Description of the task: Word for word, restate the records that come next, omitting the images.

- - -

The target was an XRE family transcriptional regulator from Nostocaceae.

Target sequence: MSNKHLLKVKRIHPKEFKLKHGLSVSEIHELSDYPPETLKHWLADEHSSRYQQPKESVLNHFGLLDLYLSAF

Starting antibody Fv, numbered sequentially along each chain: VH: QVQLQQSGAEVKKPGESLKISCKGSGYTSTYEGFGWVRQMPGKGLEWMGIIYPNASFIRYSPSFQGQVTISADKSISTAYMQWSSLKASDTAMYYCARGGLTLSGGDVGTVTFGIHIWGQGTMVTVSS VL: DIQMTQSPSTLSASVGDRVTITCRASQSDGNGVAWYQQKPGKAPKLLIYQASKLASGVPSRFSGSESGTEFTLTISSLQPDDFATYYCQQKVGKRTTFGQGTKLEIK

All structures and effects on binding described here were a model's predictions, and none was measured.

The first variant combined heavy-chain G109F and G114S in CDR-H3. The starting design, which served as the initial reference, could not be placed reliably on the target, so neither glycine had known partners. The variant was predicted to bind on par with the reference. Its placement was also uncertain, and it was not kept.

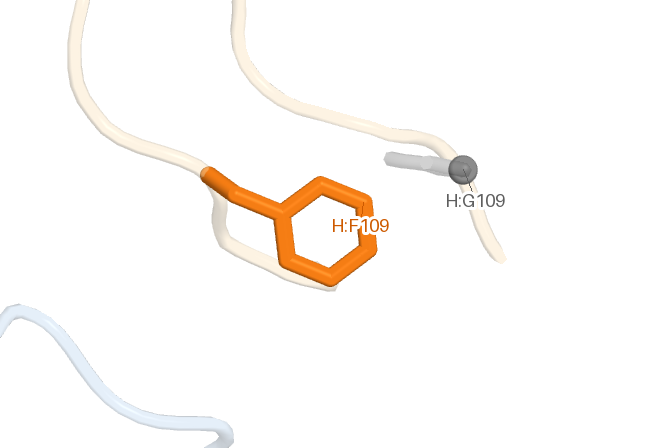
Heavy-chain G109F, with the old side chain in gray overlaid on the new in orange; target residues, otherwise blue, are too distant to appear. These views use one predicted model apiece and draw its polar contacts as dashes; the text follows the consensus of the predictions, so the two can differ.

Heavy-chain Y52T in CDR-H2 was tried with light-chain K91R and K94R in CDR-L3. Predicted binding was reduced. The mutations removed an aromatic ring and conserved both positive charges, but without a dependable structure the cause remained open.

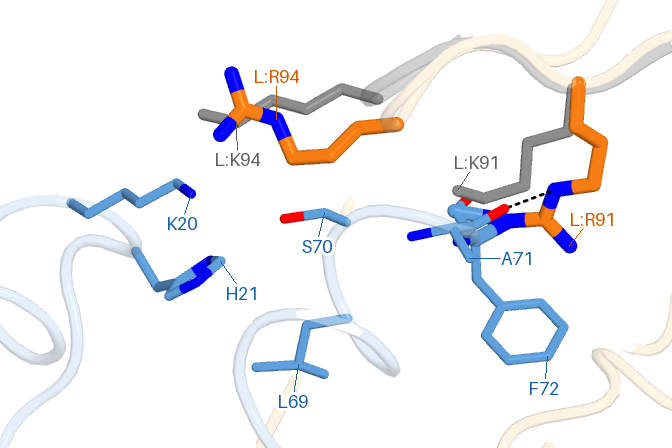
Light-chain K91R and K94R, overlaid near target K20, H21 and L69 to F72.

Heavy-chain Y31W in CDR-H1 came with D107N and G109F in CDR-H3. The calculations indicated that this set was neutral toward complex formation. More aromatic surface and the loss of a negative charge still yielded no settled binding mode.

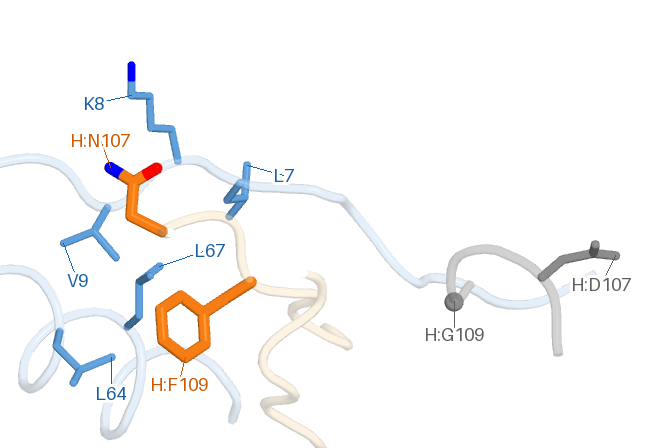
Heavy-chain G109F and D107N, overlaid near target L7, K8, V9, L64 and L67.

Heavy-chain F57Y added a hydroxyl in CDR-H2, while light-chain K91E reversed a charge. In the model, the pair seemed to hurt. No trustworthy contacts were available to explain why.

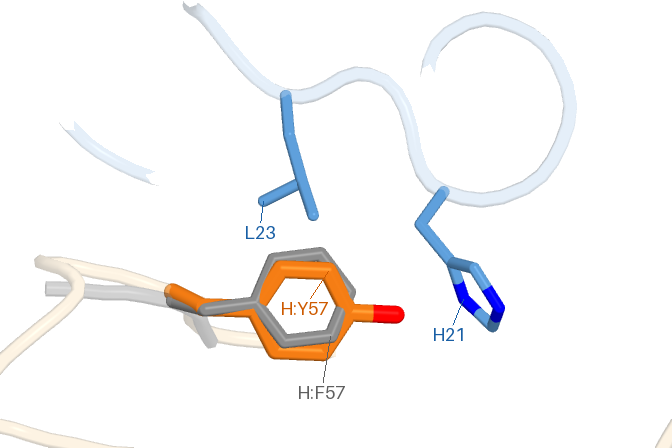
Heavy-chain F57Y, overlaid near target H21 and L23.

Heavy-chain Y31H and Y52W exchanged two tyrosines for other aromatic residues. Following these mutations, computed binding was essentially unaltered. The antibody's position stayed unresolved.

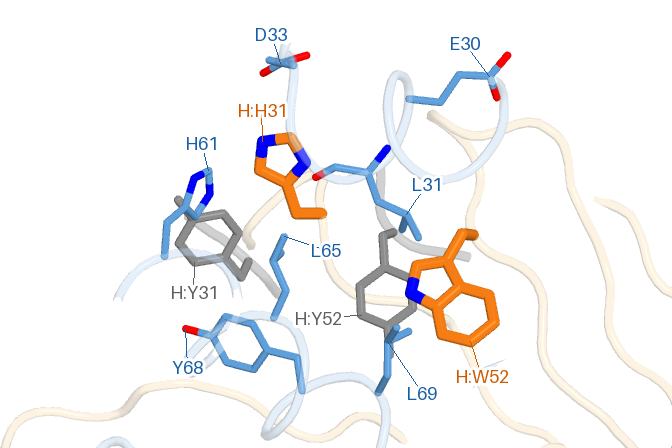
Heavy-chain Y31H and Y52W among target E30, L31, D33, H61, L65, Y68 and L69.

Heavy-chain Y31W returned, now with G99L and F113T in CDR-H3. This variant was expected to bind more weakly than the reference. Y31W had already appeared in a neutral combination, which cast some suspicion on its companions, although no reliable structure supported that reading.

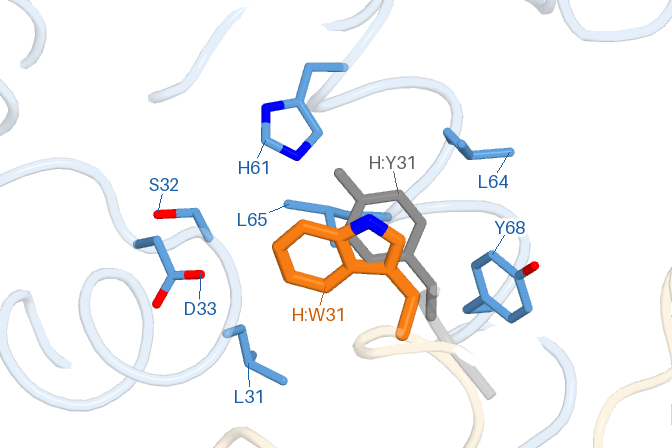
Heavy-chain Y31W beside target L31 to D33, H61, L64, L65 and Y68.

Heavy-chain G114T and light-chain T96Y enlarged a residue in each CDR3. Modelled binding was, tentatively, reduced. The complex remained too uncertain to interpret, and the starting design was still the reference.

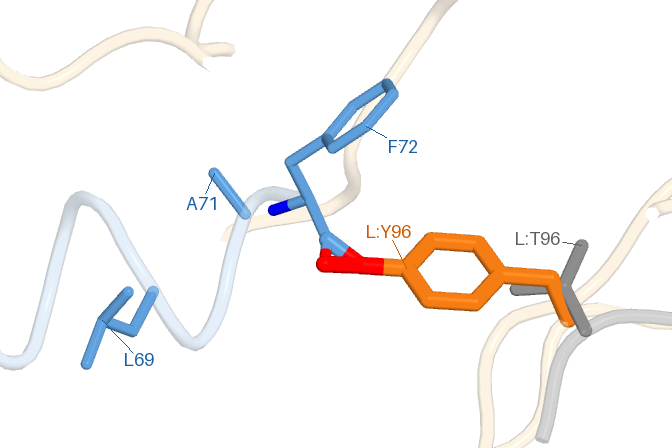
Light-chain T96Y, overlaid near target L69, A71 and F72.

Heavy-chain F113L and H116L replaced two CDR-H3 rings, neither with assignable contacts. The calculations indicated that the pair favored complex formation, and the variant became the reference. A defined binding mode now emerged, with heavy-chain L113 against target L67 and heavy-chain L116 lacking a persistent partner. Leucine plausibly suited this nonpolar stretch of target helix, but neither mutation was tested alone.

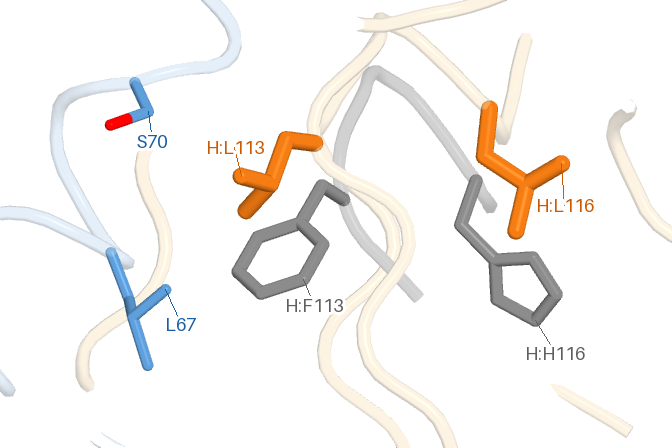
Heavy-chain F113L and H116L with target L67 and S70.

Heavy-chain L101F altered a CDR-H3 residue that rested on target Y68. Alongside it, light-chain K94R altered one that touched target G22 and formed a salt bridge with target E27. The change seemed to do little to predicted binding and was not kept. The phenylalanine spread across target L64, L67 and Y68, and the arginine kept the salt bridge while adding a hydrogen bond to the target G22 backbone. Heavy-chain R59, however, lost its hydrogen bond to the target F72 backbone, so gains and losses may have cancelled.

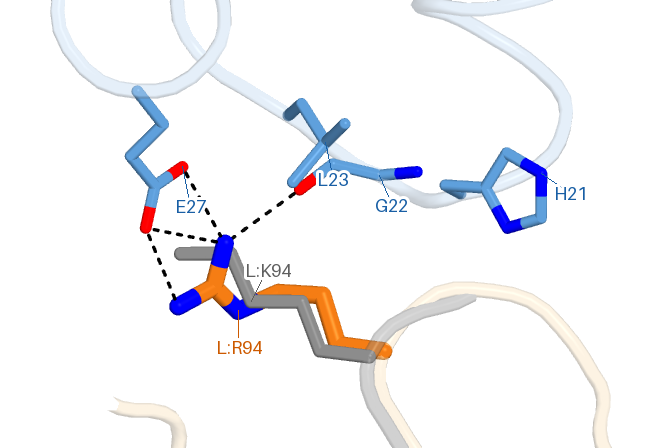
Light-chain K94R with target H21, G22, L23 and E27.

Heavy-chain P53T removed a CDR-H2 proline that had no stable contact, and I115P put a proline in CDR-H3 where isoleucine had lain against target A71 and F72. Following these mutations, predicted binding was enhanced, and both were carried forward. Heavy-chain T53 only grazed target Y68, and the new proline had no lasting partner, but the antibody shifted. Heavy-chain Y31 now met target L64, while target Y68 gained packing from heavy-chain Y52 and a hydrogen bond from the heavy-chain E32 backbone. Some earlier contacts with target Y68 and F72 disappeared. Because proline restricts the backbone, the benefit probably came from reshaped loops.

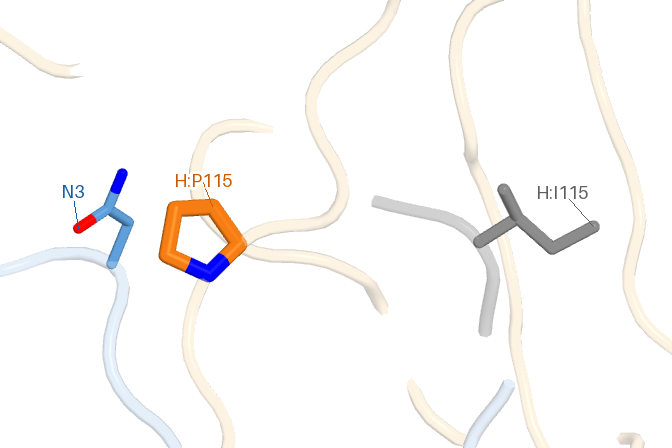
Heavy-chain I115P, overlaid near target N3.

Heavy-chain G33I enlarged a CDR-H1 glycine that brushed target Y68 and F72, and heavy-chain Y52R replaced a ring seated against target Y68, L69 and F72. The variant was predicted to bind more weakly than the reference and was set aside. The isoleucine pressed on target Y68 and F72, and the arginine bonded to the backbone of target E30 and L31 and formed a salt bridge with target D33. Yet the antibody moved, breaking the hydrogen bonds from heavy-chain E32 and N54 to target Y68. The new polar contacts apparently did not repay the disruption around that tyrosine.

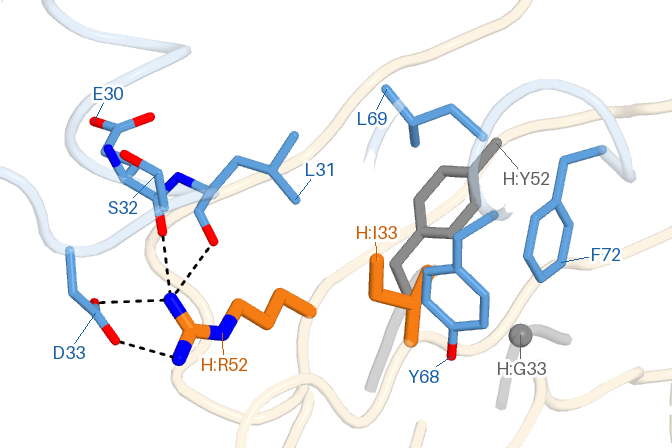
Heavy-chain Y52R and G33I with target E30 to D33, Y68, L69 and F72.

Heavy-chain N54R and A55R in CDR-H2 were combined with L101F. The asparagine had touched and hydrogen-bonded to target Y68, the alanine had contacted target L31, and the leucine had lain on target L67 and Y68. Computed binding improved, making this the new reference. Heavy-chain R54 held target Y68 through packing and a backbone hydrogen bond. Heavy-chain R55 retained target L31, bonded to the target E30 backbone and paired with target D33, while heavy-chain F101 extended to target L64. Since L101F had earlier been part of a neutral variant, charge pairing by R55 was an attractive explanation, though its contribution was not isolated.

- - -

Final answer:
The target was an XRE family transcriptional regulator from Nostocaceae.

Target sequence: MSNKHLLKVKRIHPKEFKLKHGLSVSEIHELSDYPPETLKHWLADEHSSRYQQPKESVLNHFGLLDLYLSAF

Starting antibody Fv, numbered sequentially along each chain: VH: QVQLQQSGAEVKKPGESLKISCKGSGYTSTYEGFGWVRQMPGKGLEWMGIIYPNASFIRYSPSFQGQVTISADKSISTAYMQWSSLKASDTAMYYCARGGLTLSGGDVGTVTFGIHIWGQGTMVTVSS VL: DIQMTQSPSTLSASVGDRVTITCRASQSDGNGVAWYQQKPGKAPKLLIYQASKLASGVPSRFSGSESGTEFTLTISSLQPDDFATYYCQQKVGKRTTFGQGTKLEIK

All structures and effects on binding described here were a model's predictions, and none was measured.

The first variant combined heavy-chain G109F and G114S in CDR-H3. The starting design, which served as the initial reference, could not be placed reliably on the target, so neither glycine had known partners. The variant was predicted to bind on par with the reference. Its placement was also uncertain, and it was not kept.

Heavy-chain G109F, with the old side chain in gray overlaid on the new in orange; target residues, otherwise blue, are too distant to appear. These views use one predicted model apiece and draw its polar contacts as dashes; the text follows the consensus of the predictions, so the two can differ.

Heavy-chain Y52T in CDR-H2 was tried with light-chain K91R and K94R in CDR-L3. Predicted binding was reduced. The mutations removed an aromatic ring and conserved both positive charges, but without a dependable structure the cause remained open.

Light-chain K91R and K94R, overlaid near target K20, H21 and L69 to F72.

Heavy-chain Y31W in CDR-H1 came with D107N and G109F in CDR-H3. The calculations indicated that this set was neutral toward complex formation. More aromatic surface and the loss of a negative charge still yielded no settled binding mode.

Heavy-chain G109F and D107N, overlaid near target L7, K8, V9, L64 and L67.

Heavy-chain F57Y added a hydroxyl in CDR-H2, while light-chain K91E reversed a charge. In the model, the pair seemed to hurt. No trustworthy contacts were available to explain why.

Heavy-chain F57Y, overlaid near target H21 and L23.

Heavy-chain Y31H and Y52W exchanged two tyrosines for other aromatic residues. Following these mutations, computed binding was essentially unaltered. The antibody's position stayed unresolved.

Heavy-chain Y31H and Y52W among target E30, L31, D33, H61, L65, Y68 and L69.

Heavy-chain Y31W returned, now with G99L and F113T in CDR-H3. This variant was expected to bind more weakly than the reference. Y31W had already appeared in a neutral combination, which cast some suspicion on its companions, although no reliable structure supported that reading.

Heavy-chain Y31W beside target L31 to D33, H61, L64, L65 and Y68.

Heavy-chain G114T and light-chain T96Y enlarged a residue in each CDR3. Modelled binding was, tentatively, reduced. The complex remained too uncertain to interpret, and the starting design was still the reference.

Light-chain T96Y, overlaid near target L69, A71 and F72.

Heavy-chain F113L and H116L replaced two CDR-H3 rings, neither with assignable contacts. The calculations indicated that the pair favored complex formation, and the variant became the reference. A defined binding mode now emerged, with heavy-chain L113 against target L67 and heavy-chain L116 lacking a persistent partner. Leucine plausibly suited this nonpolar stretch of target helix, but neither mutation was tested alone.

Heavy-chain F113L and H116L with target L67 and S70.

Heavy-chain L101F altered a CDR-H3 residue that rested on target Y68. Alongside it, light-chain K94R altered one that touched target G22 and formed a salt bridge with target E27. The change seemed to do little to predicted binding and was not kept. The phenylalanine spread across target L64, L67 and Y68, and the arginine kept the salt bridge while adding a hydrogen bond to the target G22 backbone. Heavy-chain R59, however, lost its hydrogen bond to the target F72 backbone, so gains and losses may have cancelled.

Light-chain K94R with target H21, G22, L23 and E27.

Heavy-chain P53T removed a CDR-H2 proline that had no stable contact, and I115P put a proline in CDR-H3 where isoleucine had lain against target A71 and F72. Following these mutations, predicted binding was enhanced, and both were carried forward. Heavy-chain T53 only grazed target Y68, and the new proline had no lasting partner, but the antibody shifted. Heavy-chain Y31 now met target L64, while target Y68 gained packing from heavy-chain Y52 and a hydrogen bond from the heavy-chain E32 backbone. Some earlier contacts with target Y68 and F72 disappeared. Because proline restricts the backbone, the benefit probably came from reshaped loops.

Heavy-chain I115P, overlaid near target N3.

Heavy-chain G33I enlarged a CDR-H1 glycine that brushed target Y68 and F72, and heavy-chain Y52R replaced a ring seated against target Y68, L69 and F72. The variant was predicted to bind more weakly than the reference and was set aside. The isoleucine pressed on target Y68 and F72, and the arginine bonded to the backbone of target E30 and L31 and formed a salt bridge with target D33. Yet the antibody moved, breaking the hydrogen bonds from heavy-chain E32 and N54 to target Y68. The new polar contacts apparently did not repay the disruption around that tyrosine.

Heavy-chain Y52R and G33I with target E30 to D33, Y68, L69 and F72.

Heavy-chain N54R and A55R in CDR-H2 were combined with L101F. The asparagine had touched and hydrogen-bonded to target Y68, the alanine had contacted target L31, and the leucine had lain on target L67 and Y68. Computed binding improved, making this the new reference. Heavy-chain R54 held target Y68 through packing and a backbone hydrogen bond. Heavy-chain R55 retained target L31, bonded to the target E30 backbone and paired with target D33, while heavy-chain F101 extended to target L64. Since L101F had earlier been part of a neutral variant, charge pairing by R55 was an attractive explanation, though its contribution was not isolated.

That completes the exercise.